HMRC will allow plumbers and people in associated trades to declare their unpaid taxes for the past five years, signalling a change in HMRC policy concerning disclosure agreements. Unlike previous amnesties – such as the Tax Health Plan (THP) and Liechtenstein Disclosure Facility (LDF) – the Plumbers Tax Safe Plan (PTSP) is not based on information unearthed about plumbers' accounts and covers just a five rather than 10-year period. HMRC does not have specific information about plumbers' accounts and as such is using data obtained from the Gas Safe register (previously known as Corgi) to check installers. HMRC has stressed that it is only a minority in the trade who do not fully declare their taxes. If workers in other trades want to come forwards, they will of course be welcomed, but the same amnesty may not apply.

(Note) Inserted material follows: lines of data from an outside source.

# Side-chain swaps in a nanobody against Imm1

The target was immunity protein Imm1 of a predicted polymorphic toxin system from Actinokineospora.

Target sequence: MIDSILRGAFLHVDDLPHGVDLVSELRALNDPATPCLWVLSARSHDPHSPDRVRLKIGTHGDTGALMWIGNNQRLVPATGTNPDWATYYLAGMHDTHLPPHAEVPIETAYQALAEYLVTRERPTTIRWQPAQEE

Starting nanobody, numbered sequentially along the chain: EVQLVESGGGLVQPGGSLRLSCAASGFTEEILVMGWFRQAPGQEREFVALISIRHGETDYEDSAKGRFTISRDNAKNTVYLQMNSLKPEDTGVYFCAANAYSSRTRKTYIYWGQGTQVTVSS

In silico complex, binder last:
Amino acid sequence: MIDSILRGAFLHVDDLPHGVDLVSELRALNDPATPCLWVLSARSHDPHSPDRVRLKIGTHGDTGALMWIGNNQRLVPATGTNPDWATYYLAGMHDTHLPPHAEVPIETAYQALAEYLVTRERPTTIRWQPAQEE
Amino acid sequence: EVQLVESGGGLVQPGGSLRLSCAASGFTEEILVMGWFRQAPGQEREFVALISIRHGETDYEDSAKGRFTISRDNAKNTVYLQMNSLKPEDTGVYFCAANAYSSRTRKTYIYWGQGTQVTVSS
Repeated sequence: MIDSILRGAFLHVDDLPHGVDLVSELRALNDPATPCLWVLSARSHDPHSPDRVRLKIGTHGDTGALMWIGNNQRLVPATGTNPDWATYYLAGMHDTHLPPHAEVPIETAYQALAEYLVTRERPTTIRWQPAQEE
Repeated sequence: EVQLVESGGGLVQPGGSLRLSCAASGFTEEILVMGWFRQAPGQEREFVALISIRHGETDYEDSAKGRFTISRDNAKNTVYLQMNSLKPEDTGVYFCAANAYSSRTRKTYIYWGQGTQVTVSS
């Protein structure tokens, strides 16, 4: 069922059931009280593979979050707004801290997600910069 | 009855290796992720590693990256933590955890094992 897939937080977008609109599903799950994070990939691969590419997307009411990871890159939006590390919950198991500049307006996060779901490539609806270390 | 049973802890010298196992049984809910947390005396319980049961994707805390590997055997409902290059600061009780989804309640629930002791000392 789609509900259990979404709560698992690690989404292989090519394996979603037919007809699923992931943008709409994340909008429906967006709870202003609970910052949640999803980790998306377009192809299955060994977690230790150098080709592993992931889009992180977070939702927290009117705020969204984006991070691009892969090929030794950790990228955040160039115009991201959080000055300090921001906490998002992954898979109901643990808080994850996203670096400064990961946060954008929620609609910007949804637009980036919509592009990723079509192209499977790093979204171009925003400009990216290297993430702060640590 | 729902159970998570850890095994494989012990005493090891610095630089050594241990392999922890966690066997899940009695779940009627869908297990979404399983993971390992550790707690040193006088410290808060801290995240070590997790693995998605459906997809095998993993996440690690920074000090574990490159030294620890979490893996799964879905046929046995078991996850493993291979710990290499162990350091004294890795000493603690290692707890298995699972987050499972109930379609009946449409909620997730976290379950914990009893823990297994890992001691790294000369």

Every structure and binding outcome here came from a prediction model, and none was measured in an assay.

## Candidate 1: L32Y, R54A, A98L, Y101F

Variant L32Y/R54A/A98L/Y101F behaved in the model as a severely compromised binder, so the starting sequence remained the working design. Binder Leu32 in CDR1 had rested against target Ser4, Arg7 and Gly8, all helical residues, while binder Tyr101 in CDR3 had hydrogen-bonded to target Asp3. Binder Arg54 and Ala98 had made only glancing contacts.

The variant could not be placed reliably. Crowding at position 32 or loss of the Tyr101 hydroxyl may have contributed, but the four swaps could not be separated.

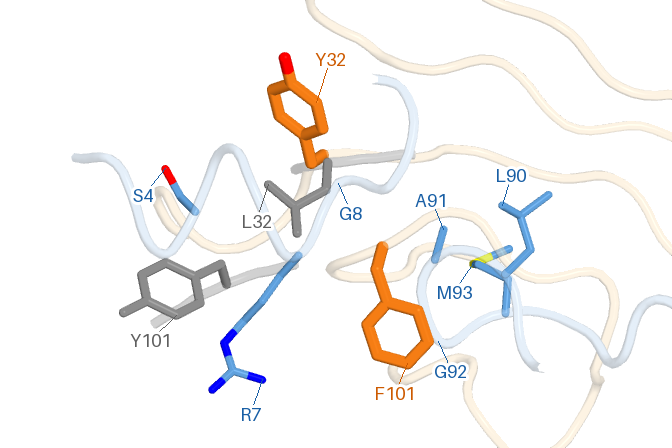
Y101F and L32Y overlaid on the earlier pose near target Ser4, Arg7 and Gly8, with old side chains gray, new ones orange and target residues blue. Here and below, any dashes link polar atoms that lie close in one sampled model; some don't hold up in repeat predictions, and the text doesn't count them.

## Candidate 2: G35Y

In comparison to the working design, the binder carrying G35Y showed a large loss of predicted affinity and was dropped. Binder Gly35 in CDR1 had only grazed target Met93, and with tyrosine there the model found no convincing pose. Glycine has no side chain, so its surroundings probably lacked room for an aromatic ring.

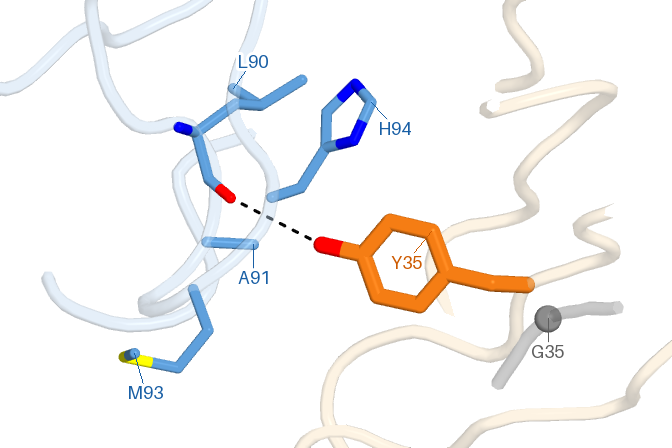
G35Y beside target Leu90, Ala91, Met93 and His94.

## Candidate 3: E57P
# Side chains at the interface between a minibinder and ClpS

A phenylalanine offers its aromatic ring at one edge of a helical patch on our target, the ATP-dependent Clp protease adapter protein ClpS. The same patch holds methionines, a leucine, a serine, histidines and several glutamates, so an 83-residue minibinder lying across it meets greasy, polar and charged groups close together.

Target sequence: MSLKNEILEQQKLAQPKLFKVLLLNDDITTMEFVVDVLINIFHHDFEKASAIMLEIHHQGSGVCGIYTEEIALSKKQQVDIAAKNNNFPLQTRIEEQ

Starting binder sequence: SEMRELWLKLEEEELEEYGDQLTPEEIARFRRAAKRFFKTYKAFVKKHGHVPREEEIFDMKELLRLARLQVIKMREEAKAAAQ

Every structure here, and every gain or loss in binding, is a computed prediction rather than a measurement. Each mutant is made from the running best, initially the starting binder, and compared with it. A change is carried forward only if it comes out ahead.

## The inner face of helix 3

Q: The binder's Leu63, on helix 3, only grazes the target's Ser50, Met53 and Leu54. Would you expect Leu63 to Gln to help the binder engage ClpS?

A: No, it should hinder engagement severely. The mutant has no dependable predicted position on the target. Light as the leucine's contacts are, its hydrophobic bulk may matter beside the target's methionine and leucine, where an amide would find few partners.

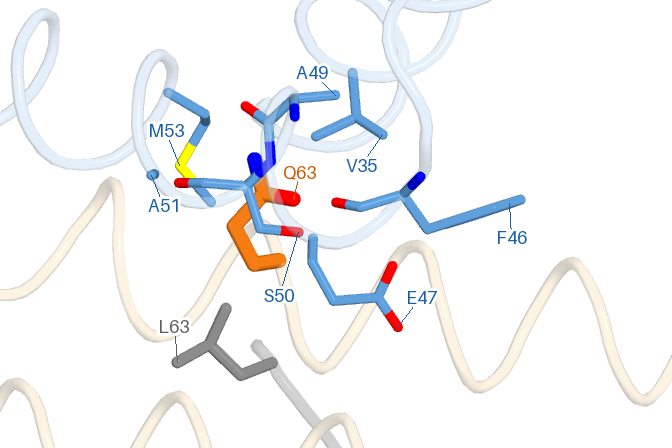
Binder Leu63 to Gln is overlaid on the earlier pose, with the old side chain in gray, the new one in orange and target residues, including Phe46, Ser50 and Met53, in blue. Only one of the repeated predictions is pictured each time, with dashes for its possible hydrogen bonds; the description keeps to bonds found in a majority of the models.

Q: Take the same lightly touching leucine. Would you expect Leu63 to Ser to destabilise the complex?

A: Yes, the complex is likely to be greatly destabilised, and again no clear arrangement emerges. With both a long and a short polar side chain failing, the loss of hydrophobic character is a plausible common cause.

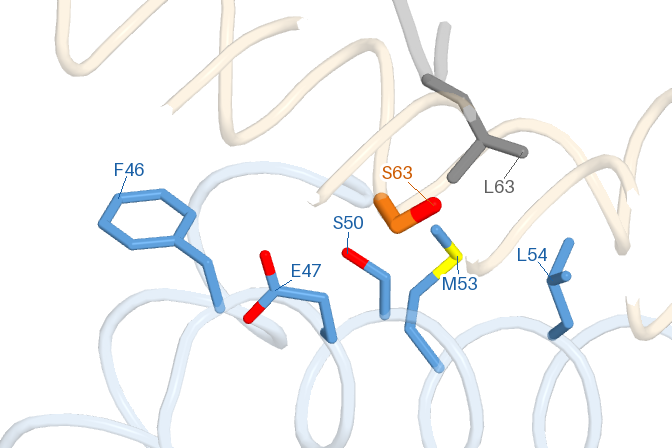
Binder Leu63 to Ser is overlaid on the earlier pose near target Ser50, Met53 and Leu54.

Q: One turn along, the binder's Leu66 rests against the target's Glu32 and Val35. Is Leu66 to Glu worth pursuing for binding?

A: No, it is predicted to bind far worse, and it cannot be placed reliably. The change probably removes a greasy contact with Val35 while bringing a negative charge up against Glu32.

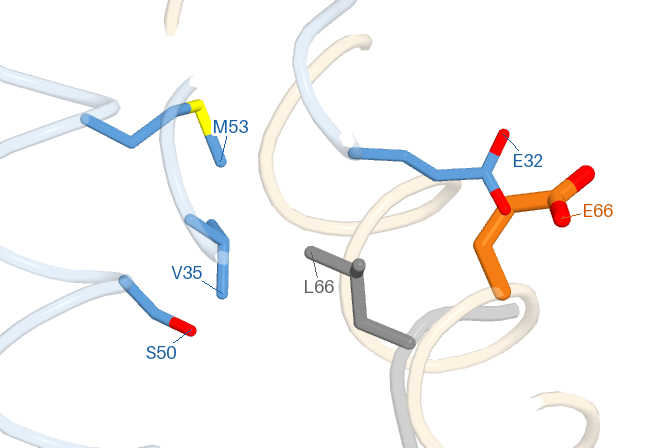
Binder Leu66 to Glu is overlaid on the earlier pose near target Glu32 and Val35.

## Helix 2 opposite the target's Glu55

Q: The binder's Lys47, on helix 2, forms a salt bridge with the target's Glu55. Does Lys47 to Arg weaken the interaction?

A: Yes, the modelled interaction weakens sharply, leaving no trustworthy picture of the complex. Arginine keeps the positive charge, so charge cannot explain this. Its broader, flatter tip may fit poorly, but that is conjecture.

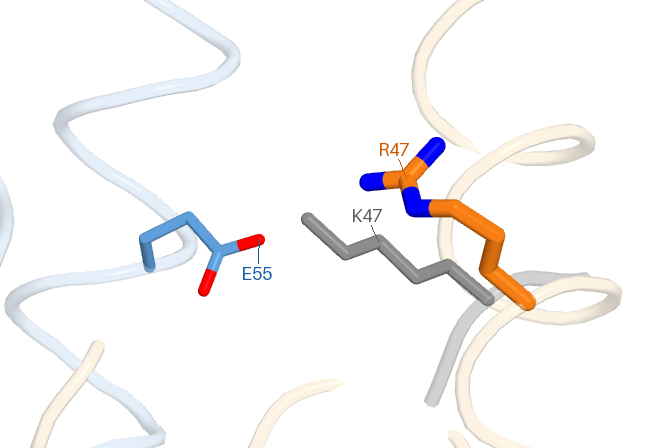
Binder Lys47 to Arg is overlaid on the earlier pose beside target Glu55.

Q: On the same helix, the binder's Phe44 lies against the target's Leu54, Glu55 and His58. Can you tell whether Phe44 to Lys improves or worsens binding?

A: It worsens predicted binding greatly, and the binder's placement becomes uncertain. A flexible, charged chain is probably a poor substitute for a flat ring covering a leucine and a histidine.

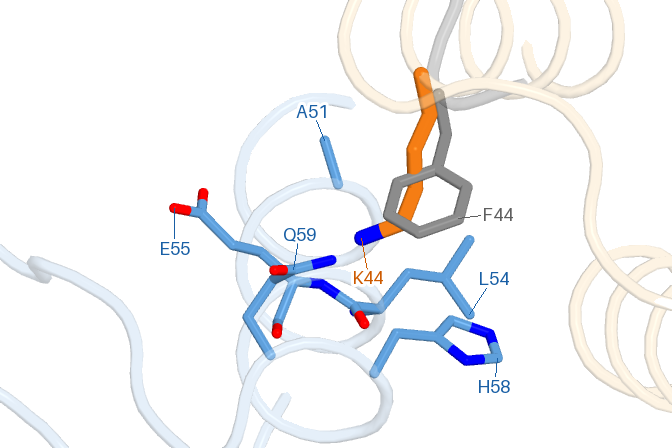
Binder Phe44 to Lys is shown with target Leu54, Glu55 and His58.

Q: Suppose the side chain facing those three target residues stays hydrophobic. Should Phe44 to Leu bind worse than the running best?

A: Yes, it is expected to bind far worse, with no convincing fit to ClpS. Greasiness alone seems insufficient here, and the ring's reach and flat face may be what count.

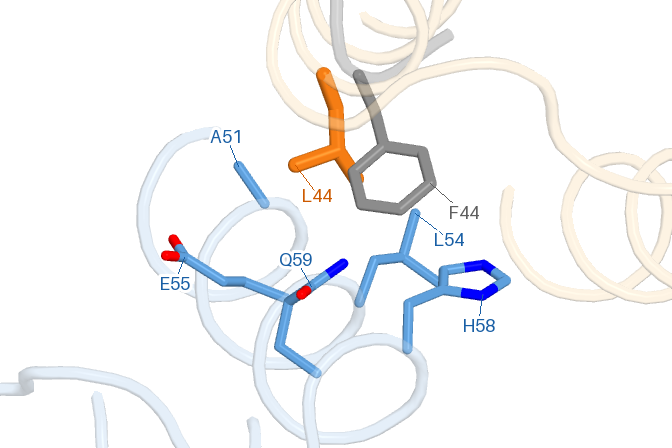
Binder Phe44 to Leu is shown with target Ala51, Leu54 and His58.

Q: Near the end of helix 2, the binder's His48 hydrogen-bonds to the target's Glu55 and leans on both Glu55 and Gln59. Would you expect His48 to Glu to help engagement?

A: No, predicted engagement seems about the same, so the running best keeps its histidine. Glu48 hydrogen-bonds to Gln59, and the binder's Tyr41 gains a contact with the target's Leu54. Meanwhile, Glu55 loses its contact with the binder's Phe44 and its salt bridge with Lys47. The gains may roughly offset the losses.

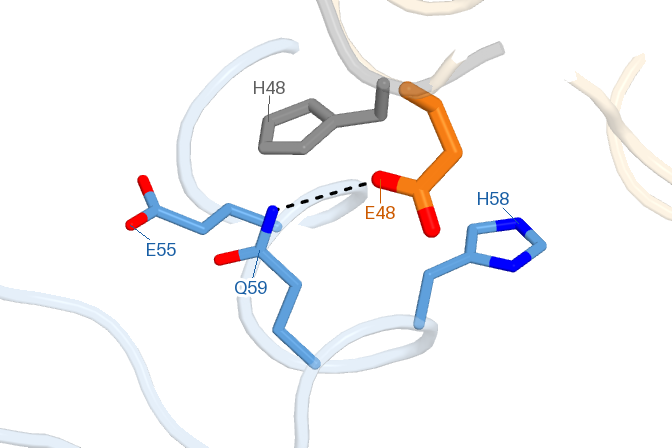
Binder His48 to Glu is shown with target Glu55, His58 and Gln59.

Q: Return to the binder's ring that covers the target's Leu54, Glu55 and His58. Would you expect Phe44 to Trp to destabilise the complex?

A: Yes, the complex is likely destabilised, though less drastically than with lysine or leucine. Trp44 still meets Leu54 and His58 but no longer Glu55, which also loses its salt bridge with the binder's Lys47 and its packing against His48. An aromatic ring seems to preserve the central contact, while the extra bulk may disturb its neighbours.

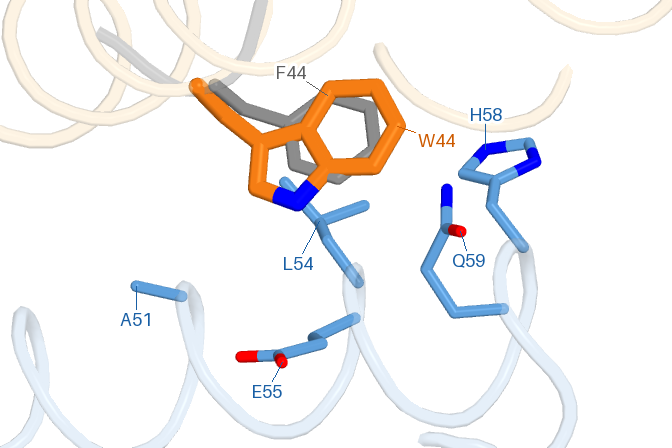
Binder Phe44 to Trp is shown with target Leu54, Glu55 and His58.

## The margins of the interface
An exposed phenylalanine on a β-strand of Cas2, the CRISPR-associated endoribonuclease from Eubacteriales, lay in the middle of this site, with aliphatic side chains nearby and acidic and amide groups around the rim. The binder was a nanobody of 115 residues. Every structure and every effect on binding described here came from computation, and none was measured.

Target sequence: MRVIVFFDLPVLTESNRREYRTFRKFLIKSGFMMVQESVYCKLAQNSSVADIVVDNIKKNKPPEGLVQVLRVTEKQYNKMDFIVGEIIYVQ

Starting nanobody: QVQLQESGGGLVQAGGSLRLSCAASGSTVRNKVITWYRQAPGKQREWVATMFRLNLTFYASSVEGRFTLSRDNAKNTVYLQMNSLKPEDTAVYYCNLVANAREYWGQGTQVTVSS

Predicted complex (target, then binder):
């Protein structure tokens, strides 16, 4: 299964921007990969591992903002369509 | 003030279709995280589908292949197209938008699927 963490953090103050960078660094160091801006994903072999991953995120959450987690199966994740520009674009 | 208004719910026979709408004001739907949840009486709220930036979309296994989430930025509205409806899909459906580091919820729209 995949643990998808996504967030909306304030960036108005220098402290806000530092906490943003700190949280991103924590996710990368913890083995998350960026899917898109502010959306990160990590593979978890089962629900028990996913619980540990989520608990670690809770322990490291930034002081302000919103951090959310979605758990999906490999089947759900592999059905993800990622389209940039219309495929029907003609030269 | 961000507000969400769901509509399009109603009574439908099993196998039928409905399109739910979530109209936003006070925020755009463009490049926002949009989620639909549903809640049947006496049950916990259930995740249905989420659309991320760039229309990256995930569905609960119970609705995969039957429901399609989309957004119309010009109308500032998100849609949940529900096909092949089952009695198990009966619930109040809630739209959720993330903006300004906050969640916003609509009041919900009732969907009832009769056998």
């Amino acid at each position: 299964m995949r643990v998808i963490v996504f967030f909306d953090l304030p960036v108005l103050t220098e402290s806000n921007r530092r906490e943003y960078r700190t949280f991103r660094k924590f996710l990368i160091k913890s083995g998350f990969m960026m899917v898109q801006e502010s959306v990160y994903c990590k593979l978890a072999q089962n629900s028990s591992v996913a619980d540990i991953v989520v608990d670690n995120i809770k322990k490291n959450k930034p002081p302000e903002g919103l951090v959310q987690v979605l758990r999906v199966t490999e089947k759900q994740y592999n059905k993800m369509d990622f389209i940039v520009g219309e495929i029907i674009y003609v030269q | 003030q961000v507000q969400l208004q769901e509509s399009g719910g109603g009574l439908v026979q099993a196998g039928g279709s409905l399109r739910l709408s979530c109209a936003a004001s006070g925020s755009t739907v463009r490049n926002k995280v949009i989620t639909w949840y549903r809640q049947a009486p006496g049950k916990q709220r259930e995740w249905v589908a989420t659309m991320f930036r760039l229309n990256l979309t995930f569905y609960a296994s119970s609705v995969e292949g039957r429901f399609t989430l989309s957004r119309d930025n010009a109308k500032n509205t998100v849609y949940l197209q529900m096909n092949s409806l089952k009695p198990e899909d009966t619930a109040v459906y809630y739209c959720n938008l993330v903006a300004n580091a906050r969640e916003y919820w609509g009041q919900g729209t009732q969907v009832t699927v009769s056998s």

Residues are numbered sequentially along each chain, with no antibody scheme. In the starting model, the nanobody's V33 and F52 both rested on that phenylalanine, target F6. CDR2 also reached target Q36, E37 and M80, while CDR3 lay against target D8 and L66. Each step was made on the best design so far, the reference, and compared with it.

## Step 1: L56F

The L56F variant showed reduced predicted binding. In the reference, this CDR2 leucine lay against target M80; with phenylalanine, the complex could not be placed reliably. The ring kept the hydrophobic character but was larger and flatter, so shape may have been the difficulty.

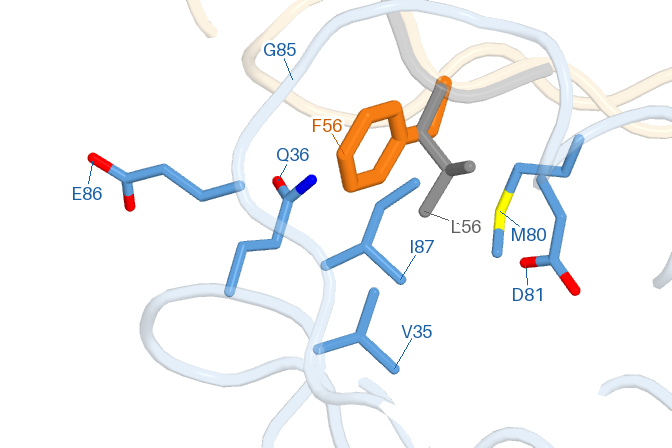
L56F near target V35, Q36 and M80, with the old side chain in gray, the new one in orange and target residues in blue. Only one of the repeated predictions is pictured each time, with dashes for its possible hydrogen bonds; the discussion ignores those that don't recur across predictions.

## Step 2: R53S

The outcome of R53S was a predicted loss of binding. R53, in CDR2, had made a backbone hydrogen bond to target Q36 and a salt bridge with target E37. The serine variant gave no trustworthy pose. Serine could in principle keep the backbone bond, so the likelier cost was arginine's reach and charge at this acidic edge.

Insurance claims for lost assets

If you are paid out by an insurance company against a business asset, such as a vehicle or item of plant or, for a musician, loss of an instrument, be careful how you use the pay-out as it can become liable for Capital Gains Tax or at very least, a disposal balancing charge. If you reinvest the whole of the pay-out in a replacement asset of the same type, there is a no gain no loss situation. However if for instance, you lost a very valuable item and decided you didn’t want to risk the same thing happening again so would reinvest the pay-out in property, you will be liable for CGT. For very expensive assets, there are special arrangements if the insurers pay out for repairs but you don’t use all of the money for that purpose. Basically, a claim is made to reduce the initial base cost of the asset so that extra CGT is due when it is eventually sold. This all arose when a violinist had her Stradivarius stolen on a London station.

Federation of Small Businesses Events

Plans are underway for a few interesting events, some of which will be free. They will be joint “ventures” with one of the London branches and the first will be the lunch on Friday 8th April to meet Chris Grayling, MP and Minister for the Department of Work & Pensions at Bourne Hall, Epsom. Bookings have closed for the buffet but if you want to come to ask questions, that is free. Please check with Sue for details. On Wednesday 11th May at 8am Ford’s at Chobham will be hosting a breakfast meeting – again all free. In mid-May the FSB is planning an evening meeting focusing on how Social Media can help small businesses and the basics of how it works. At some point, the Dubai Chamber of Commerce wants to host an evening buffet and drinks to make a presentation about work and trade opportunities they can offer. This is open to anyone who has an interest in trading with them or opening a business in Dubai. Places will be limited to 50 and it is also open to other organisations. We shall keep you updated via our website or call Sue for updates.

Pensioners are being wrongly tax-coded – AGAIN

For the third year running, HMRC is making mistakes on codes issued to new pensioners, omitting their state pension. This is resulting in demands going out to somewhere over 150,000 people. When this was discovered before, the demands were waived as so much time had passed, but HMRC says that as this has been discovered “in year”, the pensioners will have to pay up. However, they are being given three years in which to do so. We wonder if the opposite error is likely to happen to women drawing a private pension at 60 but not entitled to the state pension until a later birthday – Sue will be checking her code shortly very carefully.

Business Records Checking by HMRC

Despite HMRC announcing that they would report on the outcome of the Business Records Check consultation on 31 March, the first letters are already being issued by HMRC, trying to arrange a meeting to carry out a Business Records Check (BRC). The consultation stated that the BRC programme would start in Autumn of this year with 50,000 Checks per year being carried out. However, letters dated 21 March 2011 have been sent out which clearly relate to the BRC programme.
A source at one HMRC office has admitted that there are 4-5 offices issuing the letters, including Blackburn and Plymouth, and that taxpayers from specific geographical locations are being targeted. Areas mentioned initially include Sheffield, Oxford, Swindon, Stockport and Scotland. Based on the information received, it is estimated that at least 1,500 letters could have been issued.